* **Action item**
In the listing that follows, the lines starting at the one containing "The heavy chain" and ending at the one containing "## Design 1" are to be returned exactly, both boundary lines included, and no others.

#### Records

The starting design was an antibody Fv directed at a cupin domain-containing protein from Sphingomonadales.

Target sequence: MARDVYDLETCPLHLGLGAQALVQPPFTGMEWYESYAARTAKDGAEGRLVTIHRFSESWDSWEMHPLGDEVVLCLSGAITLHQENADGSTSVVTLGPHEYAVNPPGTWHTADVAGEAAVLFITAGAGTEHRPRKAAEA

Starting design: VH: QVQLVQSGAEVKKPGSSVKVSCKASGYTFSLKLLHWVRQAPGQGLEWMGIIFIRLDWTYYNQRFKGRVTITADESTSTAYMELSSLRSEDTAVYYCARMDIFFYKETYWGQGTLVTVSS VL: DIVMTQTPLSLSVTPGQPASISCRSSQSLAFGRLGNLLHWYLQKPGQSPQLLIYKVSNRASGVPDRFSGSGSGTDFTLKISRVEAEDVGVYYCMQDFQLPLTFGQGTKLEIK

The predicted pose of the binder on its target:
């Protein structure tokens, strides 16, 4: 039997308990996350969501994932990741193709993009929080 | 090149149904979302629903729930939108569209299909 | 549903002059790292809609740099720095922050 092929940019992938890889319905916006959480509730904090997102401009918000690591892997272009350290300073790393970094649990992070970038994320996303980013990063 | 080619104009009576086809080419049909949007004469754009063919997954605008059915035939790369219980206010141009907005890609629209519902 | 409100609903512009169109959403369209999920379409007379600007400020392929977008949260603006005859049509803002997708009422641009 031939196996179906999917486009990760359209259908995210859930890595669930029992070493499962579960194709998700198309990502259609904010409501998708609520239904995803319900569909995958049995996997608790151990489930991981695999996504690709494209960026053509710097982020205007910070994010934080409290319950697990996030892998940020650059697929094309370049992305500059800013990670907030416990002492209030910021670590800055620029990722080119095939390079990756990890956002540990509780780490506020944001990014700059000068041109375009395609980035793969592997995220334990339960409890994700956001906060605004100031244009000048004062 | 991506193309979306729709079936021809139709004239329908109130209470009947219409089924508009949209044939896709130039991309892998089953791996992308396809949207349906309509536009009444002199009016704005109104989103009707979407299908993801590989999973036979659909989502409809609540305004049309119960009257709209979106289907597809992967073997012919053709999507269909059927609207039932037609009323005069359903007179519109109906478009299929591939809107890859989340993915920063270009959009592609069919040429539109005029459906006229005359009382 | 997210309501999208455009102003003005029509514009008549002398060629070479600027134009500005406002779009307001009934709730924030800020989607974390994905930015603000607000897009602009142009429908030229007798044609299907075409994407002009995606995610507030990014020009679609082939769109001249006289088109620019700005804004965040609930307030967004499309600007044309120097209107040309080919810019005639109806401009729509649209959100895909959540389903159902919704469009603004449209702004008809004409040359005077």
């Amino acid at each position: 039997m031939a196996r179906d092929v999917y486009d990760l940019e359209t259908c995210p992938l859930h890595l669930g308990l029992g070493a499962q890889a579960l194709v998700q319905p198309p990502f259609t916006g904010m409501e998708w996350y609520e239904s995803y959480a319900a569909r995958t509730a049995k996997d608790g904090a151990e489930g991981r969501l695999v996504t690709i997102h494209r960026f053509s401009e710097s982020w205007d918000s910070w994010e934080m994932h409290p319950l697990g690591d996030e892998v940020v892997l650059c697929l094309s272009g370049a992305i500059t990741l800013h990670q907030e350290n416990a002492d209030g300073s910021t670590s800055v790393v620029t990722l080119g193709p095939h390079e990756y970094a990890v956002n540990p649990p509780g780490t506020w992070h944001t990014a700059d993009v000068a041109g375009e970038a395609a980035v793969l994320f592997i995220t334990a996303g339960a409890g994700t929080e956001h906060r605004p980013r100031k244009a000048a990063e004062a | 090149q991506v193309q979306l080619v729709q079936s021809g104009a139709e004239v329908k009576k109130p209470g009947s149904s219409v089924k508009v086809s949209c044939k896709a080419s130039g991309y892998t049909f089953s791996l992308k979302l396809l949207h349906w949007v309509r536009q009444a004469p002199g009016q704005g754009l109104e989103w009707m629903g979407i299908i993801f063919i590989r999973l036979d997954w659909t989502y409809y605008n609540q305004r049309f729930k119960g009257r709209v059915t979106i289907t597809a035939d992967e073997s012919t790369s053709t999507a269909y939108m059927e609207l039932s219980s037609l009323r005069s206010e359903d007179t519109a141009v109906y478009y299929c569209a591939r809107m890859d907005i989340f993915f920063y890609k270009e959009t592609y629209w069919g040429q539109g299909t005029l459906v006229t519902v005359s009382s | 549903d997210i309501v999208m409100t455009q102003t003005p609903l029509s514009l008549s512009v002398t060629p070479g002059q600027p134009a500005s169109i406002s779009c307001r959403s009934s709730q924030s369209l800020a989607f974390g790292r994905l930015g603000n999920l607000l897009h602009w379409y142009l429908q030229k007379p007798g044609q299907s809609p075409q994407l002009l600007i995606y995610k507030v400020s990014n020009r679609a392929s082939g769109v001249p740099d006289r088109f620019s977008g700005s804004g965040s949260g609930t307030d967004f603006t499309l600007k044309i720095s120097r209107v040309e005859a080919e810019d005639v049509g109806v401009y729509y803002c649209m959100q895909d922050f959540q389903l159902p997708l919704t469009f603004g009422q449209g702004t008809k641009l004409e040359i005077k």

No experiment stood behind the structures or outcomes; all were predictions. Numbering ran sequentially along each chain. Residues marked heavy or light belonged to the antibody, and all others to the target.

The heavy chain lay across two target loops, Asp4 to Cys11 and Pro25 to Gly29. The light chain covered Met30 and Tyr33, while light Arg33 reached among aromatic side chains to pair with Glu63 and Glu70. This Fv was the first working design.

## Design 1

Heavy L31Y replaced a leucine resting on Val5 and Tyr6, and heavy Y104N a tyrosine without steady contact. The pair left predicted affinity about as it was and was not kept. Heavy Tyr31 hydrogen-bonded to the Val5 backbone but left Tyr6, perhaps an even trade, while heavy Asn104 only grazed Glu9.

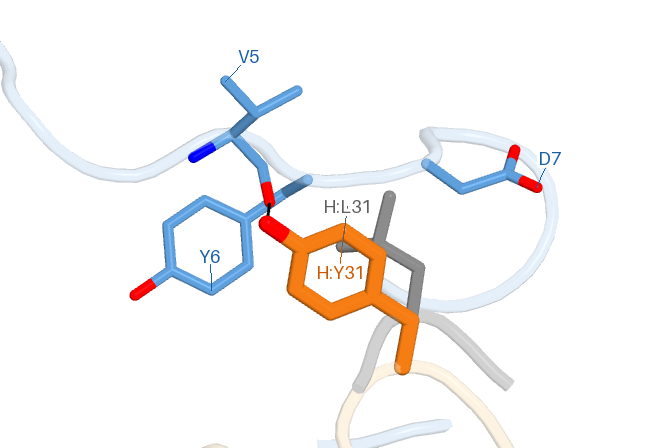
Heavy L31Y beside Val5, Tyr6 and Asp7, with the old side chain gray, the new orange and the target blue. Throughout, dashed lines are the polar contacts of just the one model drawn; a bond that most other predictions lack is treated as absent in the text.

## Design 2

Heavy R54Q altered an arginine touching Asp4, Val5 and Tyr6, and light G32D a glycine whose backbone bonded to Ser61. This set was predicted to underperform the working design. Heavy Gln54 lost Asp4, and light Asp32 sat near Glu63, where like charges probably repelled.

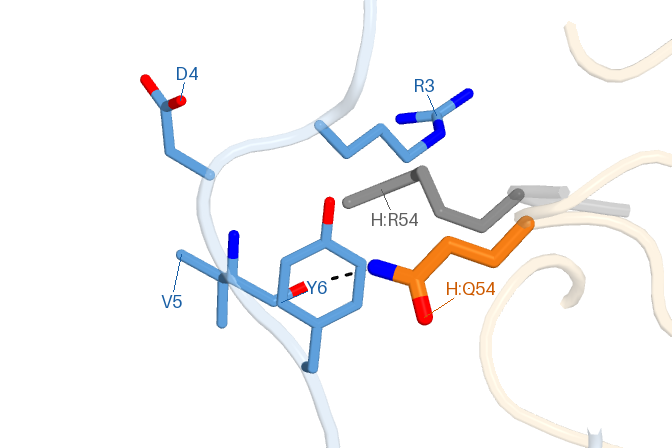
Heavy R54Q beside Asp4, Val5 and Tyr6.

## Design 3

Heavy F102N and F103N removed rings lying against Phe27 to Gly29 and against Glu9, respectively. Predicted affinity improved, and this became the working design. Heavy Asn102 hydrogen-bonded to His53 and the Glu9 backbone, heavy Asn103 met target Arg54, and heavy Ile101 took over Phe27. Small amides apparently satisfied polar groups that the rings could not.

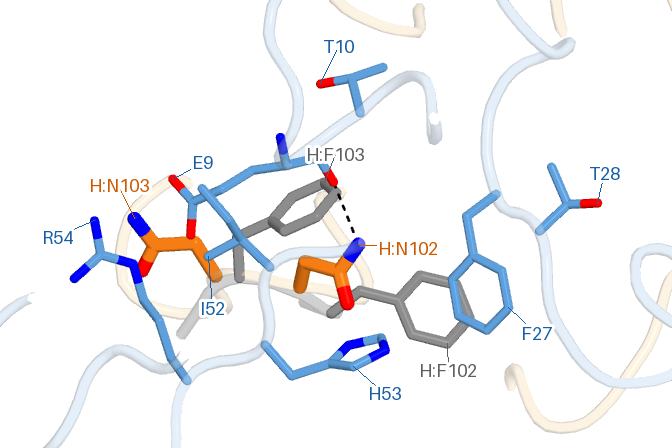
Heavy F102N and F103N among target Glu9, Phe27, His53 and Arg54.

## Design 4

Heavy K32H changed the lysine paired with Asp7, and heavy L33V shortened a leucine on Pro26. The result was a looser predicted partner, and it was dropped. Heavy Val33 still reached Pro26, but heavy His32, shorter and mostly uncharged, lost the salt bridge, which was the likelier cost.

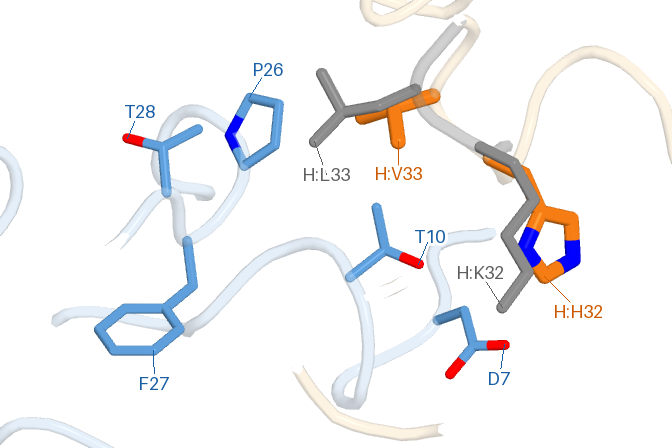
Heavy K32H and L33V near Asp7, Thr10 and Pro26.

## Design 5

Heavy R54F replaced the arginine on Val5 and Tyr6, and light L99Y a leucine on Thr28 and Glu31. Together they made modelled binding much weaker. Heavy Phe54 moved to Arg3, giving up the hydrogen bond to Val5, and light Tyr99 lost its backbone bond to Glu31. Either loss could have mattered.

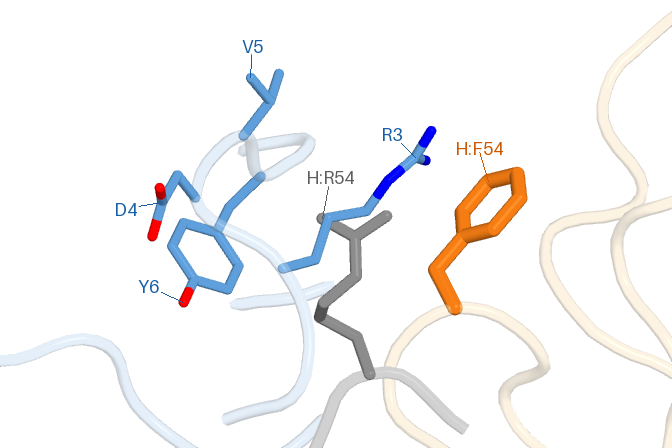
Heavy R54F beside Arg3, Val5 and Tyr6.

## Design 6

########

* **Result of this exercise**
The heavy chain lay across two target loops, Asp4 to Cys11 and Pro25 to Gly29. The light chain covered Met30 and Tyr33, while light Arg33 reached among aromatic side chains to pair with Glu63 and Glu70. This Fv was the first working design.

## Design 1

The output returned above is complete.